Saved data entries:
################

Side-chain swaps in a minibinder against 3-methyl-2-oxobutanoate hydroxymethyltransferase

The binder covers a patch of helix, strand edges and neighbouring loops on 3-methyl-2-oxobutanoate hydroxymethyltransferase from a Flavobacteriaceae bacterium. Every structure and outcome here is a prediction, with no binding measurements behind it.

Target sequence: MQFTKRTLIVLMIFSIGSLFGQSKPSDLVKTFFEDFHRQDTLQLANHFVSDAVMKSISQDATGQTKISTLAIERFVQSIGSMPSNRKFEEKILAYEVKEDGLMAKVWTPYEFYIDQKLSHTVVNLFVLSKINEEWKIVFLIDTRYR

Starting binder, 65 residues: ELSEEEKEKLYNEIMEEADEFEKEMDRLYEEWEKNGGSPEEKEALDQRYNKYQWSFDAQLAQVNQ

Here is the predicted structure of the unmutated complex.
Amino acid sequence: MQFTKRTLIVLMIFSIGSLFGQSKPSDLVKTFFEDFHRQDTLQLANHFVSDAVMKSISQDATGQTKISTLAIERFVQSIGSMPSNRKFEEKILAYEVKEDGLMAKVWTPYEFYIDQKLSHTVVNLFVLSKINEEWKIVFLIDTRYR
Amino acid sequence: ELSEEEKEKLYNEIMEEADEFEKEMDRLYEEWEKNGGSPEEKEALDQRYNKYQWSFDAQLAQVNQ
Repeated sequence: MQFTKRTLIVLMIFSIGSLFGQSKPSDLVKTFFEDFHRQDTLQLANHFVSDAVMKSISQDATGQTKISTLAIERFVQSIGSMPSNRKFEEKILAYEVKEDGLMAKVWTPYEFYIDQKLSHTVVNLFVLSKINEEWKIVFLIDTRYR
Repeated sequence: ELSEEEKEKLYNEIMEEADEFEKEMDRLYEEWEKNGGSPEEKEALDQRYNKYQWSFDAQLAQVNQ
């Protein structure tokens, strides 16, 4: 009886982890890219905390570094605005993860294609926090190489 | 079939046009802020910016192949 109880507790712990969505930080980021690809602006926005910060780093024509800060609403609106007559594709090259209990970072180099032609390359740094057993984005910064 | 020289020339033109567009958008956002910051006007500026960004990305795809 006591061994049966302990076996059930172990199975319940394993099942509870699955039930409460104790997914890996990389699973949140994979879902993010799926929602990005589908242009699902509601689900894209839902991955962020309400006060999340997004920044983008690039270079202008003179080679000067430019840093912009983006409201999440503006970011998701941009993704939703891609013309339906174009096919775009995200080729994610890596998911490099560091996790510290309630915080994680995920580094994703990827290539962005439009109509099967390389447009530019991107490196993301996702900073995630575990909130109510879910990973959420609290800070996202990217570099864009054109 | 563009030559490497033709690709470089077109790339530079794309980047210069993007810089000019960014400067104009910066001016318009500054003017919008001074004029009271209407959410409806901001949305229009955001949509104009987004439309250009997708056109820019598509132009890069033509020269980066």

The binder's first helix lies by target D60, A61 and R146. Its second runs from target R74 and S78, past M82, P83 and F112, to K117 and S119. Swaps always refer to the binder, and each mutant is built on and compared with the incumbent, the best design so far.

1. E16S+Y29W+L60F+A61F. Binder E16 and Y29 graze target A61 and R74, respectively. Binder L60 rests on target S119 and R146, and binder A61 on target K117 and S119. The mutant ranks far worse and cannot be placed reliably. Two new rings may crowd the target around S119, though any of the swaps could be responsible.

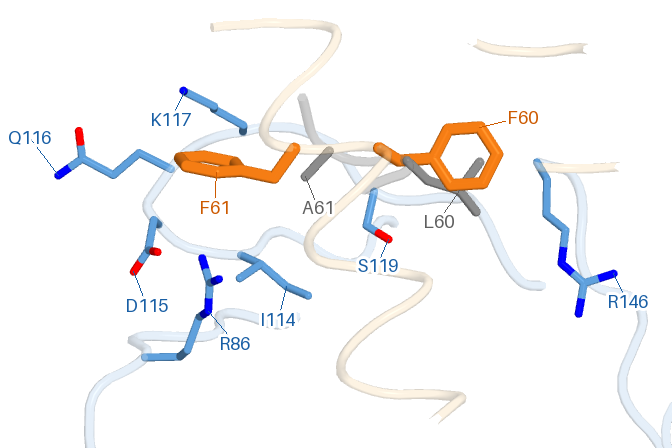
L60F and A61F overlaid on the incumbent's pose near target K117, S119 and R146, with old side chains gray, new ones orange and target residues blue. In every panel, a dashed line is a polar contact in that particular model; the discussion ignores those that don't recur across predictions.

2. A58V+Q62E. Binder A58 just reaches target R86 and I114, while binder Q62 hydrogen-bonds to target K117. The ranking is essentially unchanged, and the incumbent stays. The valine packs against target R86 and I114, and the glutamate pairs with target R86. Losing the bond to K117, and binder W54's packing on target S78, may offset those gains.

################

Work to be completed: Find the word "residues" in the entries. Copy each line that holds it.

Exercise response:
Starting binder, 65 residues: ELSEEEKEKLYNEIMEEADEFEKEMDRLYEEWEKNGGSPEEKEALDQRYNKYQWSFDAQLAQVNQ
L60F and A61F overlaid on the incumbent's pose near target K117, S119 and R146, with old side chains gray, new ones orange and target residues blue. In every panel, a dashed line is a polar contact in that particular model; the discussion ignores those that don't recur across predictions.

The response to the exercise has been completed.